### Dataset entries ###

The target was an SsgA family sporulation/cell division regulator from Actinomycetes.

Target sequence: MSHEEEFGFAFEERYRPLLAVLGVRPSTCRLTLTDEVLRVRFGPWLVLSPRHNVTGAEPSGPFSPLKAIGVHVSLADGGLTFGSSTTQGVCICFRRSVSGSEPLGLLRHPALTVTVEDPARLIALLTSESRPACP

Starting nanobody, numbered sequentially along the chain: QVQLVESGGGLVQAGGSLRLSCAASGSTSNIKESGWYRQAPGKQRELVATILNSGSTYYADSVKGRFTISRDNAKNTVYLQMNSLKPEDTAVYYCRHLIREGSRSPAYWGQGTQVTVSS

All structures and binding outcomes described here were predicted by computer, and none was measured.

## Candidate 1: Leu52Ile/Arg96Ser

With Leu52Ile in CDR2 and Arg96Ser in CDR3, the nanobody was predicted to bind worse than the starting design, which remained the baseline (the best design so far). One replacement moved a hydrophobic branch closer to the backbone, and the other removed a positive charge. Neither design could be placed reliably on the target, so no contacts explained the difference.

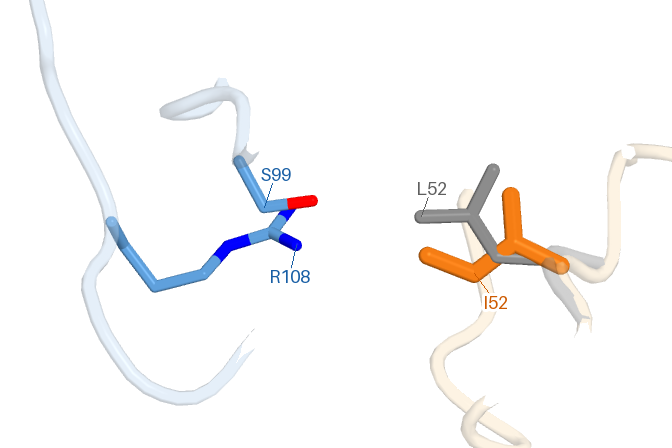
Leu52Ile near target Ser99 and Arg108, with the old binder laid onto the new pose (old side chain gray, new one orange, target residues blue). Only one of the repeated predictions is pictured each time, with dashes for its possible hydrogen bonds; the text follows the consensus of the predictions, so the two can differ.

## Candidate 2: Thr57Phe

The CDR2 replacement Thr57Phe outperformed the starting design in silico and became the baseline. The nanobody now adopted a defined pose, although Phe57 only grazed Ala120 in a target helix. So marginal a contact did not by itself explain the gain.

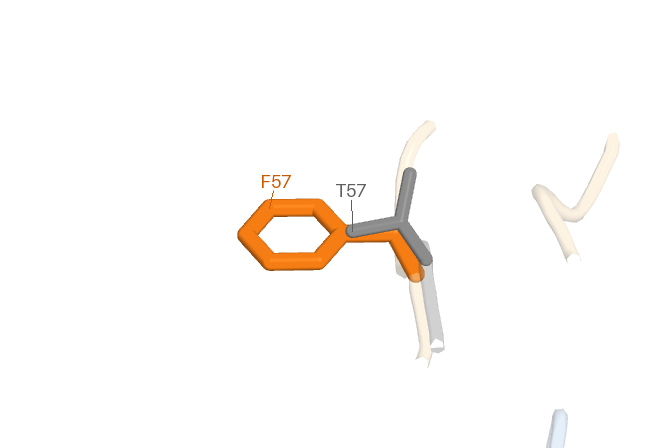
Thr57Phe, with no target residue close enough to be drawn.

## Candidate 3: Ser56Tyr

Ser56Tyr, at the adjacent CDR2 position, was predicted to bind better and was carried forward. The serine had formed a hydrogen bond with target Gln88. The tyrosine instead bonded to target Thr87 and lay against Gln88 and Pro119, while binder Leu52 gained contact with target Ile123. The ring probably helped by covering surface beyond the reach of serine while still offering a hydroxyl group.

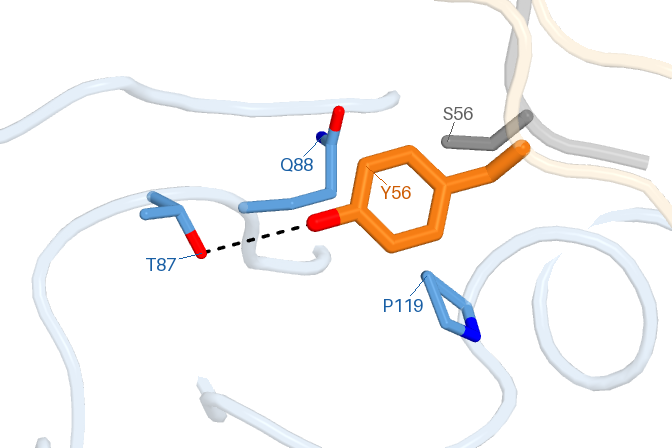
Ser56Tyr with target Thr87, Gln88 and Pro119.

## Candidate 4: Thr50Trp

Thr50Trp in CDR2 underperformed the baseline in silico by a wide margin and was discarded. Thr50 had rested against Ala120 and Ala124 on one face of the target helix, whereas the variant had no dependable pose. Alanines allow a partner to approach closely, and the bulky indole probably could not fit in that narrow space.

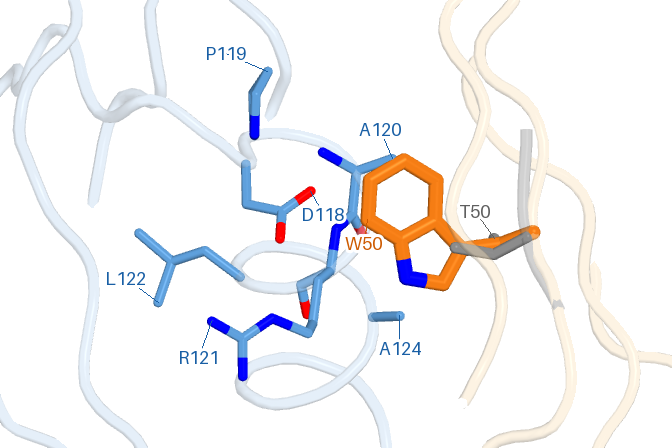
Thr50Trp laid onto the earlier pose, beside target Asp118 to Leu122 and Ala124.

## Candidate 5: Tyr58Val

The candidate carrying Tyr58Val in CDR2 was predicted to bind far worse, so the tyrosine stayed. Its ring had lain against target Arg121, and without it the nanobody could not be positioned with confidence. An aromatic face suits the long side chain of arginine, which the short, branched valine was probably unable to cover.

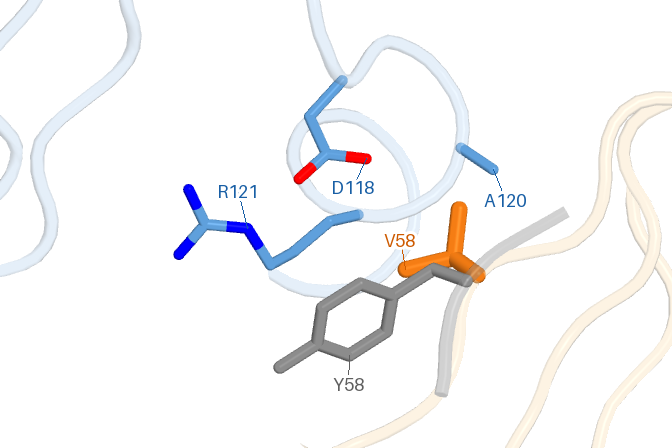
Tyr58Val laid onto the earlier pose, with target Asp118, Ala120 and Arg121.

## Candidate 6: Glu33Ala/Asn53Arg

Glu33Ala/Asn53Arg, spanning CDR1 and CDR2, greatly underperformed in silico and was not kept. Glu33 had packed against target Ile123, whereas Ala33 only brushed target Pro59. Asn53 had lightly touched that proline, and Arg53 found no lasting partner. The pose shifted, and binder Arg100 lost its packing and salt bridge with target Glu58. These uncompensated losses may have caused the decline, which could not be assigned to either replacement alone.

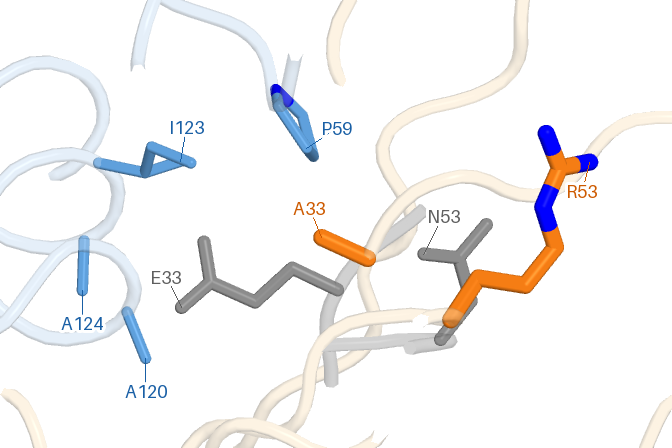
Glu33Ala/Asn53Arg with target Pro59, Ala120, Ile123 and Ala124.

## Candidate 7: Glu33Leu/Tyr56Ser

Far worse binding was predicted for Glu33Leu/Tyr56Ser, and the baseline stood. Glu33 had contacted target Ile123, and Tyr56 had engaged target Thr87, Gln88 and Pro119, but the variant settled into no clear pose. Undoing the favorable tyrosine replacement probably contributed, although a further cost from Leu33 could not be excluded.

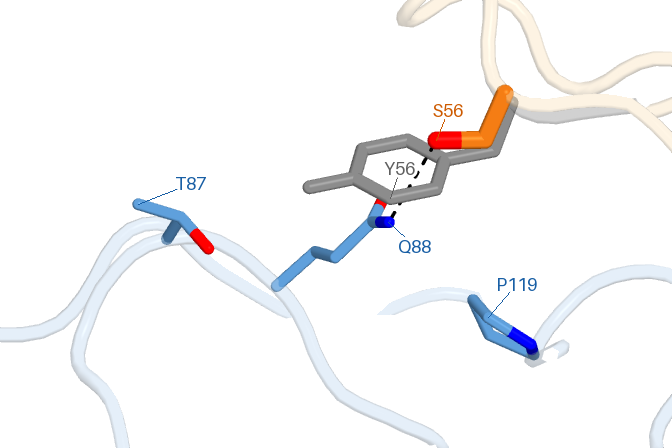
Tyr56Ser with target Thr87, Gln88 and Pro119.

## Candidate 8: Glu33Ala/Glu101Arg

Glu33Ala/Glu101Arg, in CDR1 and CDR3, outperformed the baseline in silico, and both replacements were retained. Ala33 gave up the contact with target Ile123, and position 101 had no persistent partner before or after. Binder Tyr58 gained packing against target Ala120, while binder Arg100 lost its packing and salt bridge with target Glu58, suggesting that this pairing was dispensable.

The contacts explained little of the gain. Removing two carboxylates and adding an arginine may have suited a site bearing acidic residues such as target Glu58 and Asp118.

###

Assigned task.
Each entry above is to be given again exactly, and any image in it is to be dropped.

Your solution.
The target was an SsgA family sporulation/cell division regulator from Actinomycetes.

Target sequence: MSHEEEFGFAFEERYRPLLAVLGVRPSTCRLTLTDEVLRVRFGPWLVLSPRHNVTGAEPSGPFSPLKAIGVHVSLADGGLTFGSSTTQGVCICFRRSVSGSEPLGLLRHPALTVTVEDPARLIALLTSESRPACP

Starting nanobody, numbered sequentially along the chain: QVQLVESGGGLVQAGGSLRLSCAASGSTSNIKESGWYRQAPGKQRELVATILNSGSTYYADSVKGRFTISRDNAKNTVYLQMNSLKPEDTAVYYCRHLIREGSRSPAYWGQGTQVTVSS

All structures and binding outcomes described here were predicted by computer, and none was measured.

## Candidate 1: Leu52Ile/Arg96Ser

With Leu52Ile in CDR2 and Arg96Ser in CDR3, the nanobody was predicted to bind worse than the starting design, which remained the baseline (the best design so far). One replacement moved a hydrophobic branch closer to the backbone, and the other removed a positive charge. Neither design could be placed reliably on the target, so no contacts explained the difference.

Leu52Ile near target Ser99 and Arg108, with the old binder laid onto the new pose (old side chain gray, new one orange, target residues blue). Only one of the repeated predictions is pictured each time, with dashes for its possible hydrogen bonds; the text follows the consensus of the predictions, so the two can differ.

## Candidate 2: Thr57Phe

The CDR2 replacement Thr57Phe outperformed the starting design in silico and became the baseline. The nanobody now adopted a defined pose, although Phe57 only grazed Ala120 in a target helix. So marginal a contact did not by itself explain the gain.

Thr57Phe, with no target residue close enough to be drawn.

## Candidate 3: Ser56Tyr

Ser56Tyr, at the adjacent CDR2 position, was predicted to bind better and was carried forward. The serine had formed a hydrogen bond with target Gln88. The tyrosine instead bonded to target Thr87 and lay against Gln88 and Pro119, while binder Leu52 gained contact with target Ile123. The ring probably helped by covering surface beyond the reach of serine while still offering a hydroxyl group.

Ser56Tyr with target Thr87, Gln88 and Pro119.

## Candidate 4: Thr50Trp

Thr50Trp in CDR2 underperformed the baseline in silico by a wide margin and was discarded. Thr50 had rested against Ala120 and Ala124 on one face of the target helix, whereas the variant had no dependable pose. Alanines allow a partner to approach closely, and the bulky indole probably could not fit in that narrow space.

Thr50Trp laid onto the earlier pose, beside target Asp118 to Leu122 and Ala124.

## Candidate 5: Tyr58Val

The candidate carrying Tyr58Val in CDR2 was predicted to bind far worse, so the tyrosine stayed. Its ring had lain against target Arg121, and without it the nanobody could not be positioned with confidence. An aromatic face suits the long side chain of arginine, which the short, branched valine was probably unable to cover.

Tyr58Val laid onto the earlier pose, with target Asp118, Ala120 and Arg121.

## Candidate 6: Glu33Ala/Asn53Arg

Glu33Ala/Asn53Arg, spanning CDR1 and CDR2, greatly underperformed in silico and was not kept. Glu33 had packed against target Ile123, whereas Ala33 only brushed target Pro59. Asn53 had lightly touched that proline, and Arg53 found no lasting partner. The pose shifted, and binder Arg100 lost its packing and salt bridge with target Glu58. These uncompensated losses may have caused the decline, which could not be assigned to either replacement alone.

Glu33Ala/Asn53Arg with target Pro59, Ala120, Ile123 and Ala124.

## Candidate 7: Glu33Leu/Tyr56Ser

Far worse binding was predicted for Glu33Leu/Tyr56Ser, and the baseline stood. Glu33 had contacted target Ile123, and Tyr56 had engaged target Thr87, Gln88 and Pro119, but the variant settled into no clear pose. Undoing the favorable tyrosine replacement probably contributed, although a further cost from Leu33 could not be excluded.

Tyr56Ser with target Thr87, Gln88 and Pro119.

## Candidate 8: Glu33Ala/Glu101Arg

Glu33Ala/Glu101Arg, in CDR1 and CDR3, outperformed the baseline in silico, and both replacements were retained. Ala33 gave up the contact with target Ile123, and position 101 had no persistent partner before or after. Binder Tyr58 gained packing against target Ala120, while binder Arg100 lost its packing and salt bridge with target Glu58, suggesting that this pairing was dispensable.

The contacts explained little of the gain. Removing two carboxylates and adding an arginine may have suited a site bearing acidic residues such as target Glu58 and Asp118.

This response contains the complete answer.